Goran Adamović

Personal information
- Full name: Goran Adamović
- Date of birth: 24 April 1987 (age 39)
- Place of birth: Valjevo, SFR Yugoslavia
- Height: 1.90 m (6 ft 3 in)
- Position: Centre-back

Team information
- Current team: Mqabba (Manager)

Youth career
- 2002–2003: Red Star Belgrade
- 2003–2004: Partizan

Senior career*
- Years: Team / Apps / (Gls)
- 2004–2006: BSK Borča / 36 / (1)
- 2006–2008: Red Star Belgrade / 1 / (0)
- 2007: → Zemun (loan) / 12 / (0)
- 2008: Novi Sad / 12 / (1)
- 2009–2011: Budućnost Podgorica / 44 / (0)
- 2012–2013: Spartak Subotica / 22 / (0)
- 2013–2014: Ružomberok / 21 / (0)
- 2015: Mladost Podgorica / 10 / (0)
- 2015–2017: Mqabba / 51 / (4)
- 2017–2020: Sliema Wanderers
- 2020–2021: Gudja United / 10 / (0)

International career
- 2005: Serbia and Montenegro U19 / 3 / (0)

Managerial career
- 2021–: Mqabba

= Goran Adamović =

Serbian footballer

Goran Adamović (Горан Адамовић; born 24 April 1987) is a retired Serbian footballer and current manager of Maltese club Mqabba.

==Playing career==
===Club===
Born in Valjevo, SR Serbia, spent his youth career in Red Star Belgrade and FK Partizan. He made his senior debut in 2004 for FK BSK Borča in the Serbian League Belgrade. He joined Red Star on 16 January 2006. The following year, he won the league as well as the Serbian Cup. During the second half of the 2006–07 season, however, he was loaned to FK Zemun.

In summer 2008, he left Red Star and joined FK Novi Sad in the Serbian First League. In January 2009, he moved to Montenegrin club FK Budućnost Podgorica. With Budućnost, he was twice runner-up for the Montenegrin First League title as well as a finalist for the 2009–10 Montenegrin Cup. In summer 2012, he returned to Serbia and joined FK Spartak Subotica.
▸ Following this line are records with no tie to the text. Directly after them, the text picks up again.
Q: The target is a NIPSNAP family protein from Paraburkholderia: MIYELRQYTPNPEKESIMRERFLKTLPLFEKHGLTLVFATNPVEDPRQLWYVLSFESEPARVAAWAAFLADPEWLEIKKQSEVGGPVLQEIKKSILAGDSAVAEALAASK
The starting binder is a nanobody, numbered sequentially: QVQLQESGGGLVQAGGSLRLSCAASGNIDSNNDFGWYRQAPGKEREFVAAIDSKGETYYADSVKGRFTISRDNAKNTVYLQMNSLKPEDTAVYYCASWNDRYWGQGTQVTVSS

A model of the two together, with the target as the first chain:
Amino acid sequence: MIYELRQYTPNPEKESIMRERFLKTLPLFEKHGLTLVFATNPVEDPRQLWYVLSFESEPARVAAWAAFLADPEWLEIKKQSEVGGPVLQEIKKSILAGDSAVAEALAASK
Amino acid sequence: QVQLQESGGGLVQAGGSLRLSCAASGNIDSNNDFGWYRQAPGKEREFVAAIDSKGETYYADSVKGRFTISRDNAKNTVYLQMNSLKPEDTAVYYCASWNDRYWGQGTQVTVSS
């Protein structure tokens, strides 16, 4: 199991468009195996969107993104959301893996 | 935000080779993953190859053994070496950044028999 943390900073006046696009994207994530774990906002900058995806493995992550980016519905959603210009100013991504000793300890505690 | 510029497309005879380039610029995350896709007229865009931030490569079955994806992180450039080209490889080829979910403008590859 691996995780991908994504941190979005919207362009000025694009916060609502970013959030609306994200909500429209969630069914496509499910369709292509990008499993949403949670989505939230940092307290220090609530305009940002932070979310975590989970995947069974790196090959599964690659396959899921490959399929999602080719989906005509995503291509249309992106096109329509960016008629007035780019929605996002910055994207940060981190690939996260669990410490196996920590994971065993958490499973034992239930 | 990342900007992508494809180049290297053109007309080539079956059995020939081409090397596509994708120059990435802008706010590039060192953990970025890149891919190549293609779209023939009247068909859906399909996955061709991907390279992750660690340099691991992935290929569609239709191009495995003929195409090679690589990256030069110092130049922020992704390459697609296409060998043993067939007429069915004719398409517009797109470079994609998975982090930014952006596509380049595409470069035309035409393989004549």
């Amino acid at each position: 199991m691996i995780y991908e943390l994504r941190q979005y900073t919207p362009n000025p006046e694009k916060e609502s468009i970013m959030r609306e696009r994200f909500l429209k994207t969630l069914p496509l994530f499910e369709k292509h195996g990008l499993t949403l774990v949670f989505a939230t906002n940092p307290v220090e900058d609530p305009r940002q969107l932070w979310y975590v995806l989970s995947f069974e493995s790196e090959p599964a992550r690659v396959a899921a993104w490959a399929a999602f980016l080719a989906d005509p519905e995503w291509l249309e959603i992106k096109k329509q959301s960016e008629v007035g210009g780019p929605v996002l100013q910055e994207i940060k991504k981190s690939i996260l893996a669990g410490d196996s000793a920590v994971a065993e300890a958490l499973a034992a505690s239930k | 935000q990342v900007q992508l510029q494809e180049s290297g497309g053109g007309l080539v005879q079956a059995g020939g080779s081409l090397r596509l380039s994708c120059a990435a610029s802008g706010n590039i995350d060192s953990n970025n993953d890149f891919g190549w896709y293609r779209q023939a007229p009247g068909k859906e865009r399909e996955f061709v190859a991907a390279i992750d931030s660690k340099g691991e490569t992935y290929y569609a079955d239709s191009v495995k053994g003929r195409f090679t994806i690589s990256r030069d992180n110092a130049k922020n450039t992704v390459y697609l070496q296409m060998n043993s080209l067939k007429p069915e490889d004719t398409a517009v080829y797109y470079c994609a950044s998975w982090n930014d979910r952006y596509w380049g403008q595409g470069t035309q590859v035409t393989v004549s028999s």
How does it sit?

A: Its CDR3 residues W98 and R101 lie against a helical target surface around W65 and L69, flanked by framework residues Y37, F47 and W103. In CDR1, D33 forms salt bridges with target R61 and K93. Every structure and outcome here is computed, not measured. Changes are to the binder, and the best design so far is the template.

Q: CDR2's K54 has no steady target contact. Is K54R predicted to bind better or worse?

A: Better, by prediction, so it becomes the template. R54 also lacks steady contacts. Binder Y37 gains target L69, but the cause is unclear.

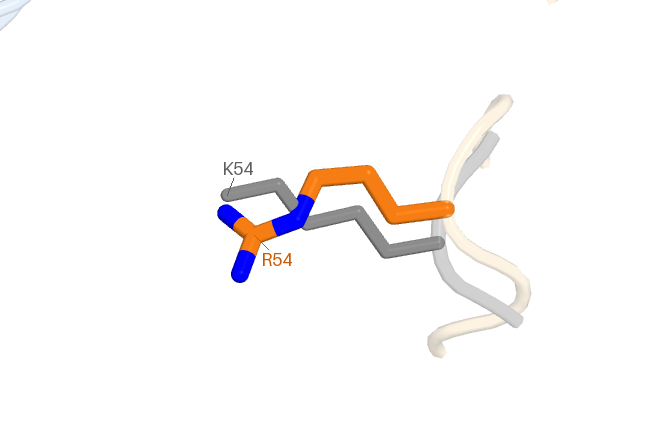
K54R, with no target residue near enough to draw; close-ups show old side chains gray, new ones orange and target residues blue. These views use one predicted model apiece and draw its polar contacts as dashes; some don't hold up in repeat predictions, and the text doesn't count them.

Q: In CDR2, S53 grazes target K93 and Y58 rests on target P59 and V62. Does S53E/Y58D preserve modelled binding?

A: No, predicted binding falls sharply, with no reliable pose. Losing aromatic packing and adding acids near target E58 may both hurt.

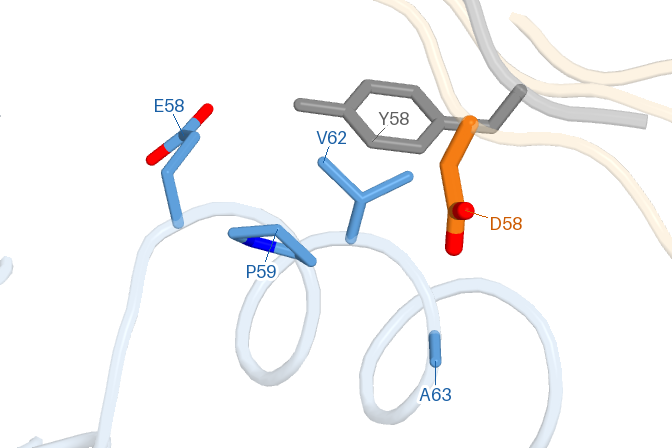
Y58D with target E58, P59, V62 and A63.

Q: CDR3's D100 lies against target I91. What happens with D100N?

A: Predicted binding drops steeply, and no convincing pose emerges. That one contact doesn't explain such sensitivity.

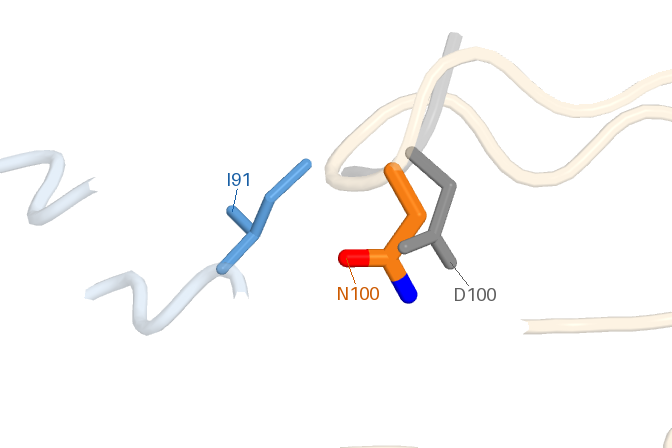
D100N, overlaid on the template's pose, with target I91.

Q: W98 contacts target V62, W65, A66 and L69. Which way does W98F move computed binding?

After spells at Mqabba and Sliema, he moved to fellow Maltese team Gudja United in summer 2020.

===International===
In 2005, he was part of the Serbia and Montenegro U19 team.

==Managerial career==
On 8 May 2021, Adamović was appointed manager of his former club - Maltese second tier-side Mqabba - after retiring as a player, signing a deal until the end of the 2021-22 season. In May 2022, he signed an extension for another season.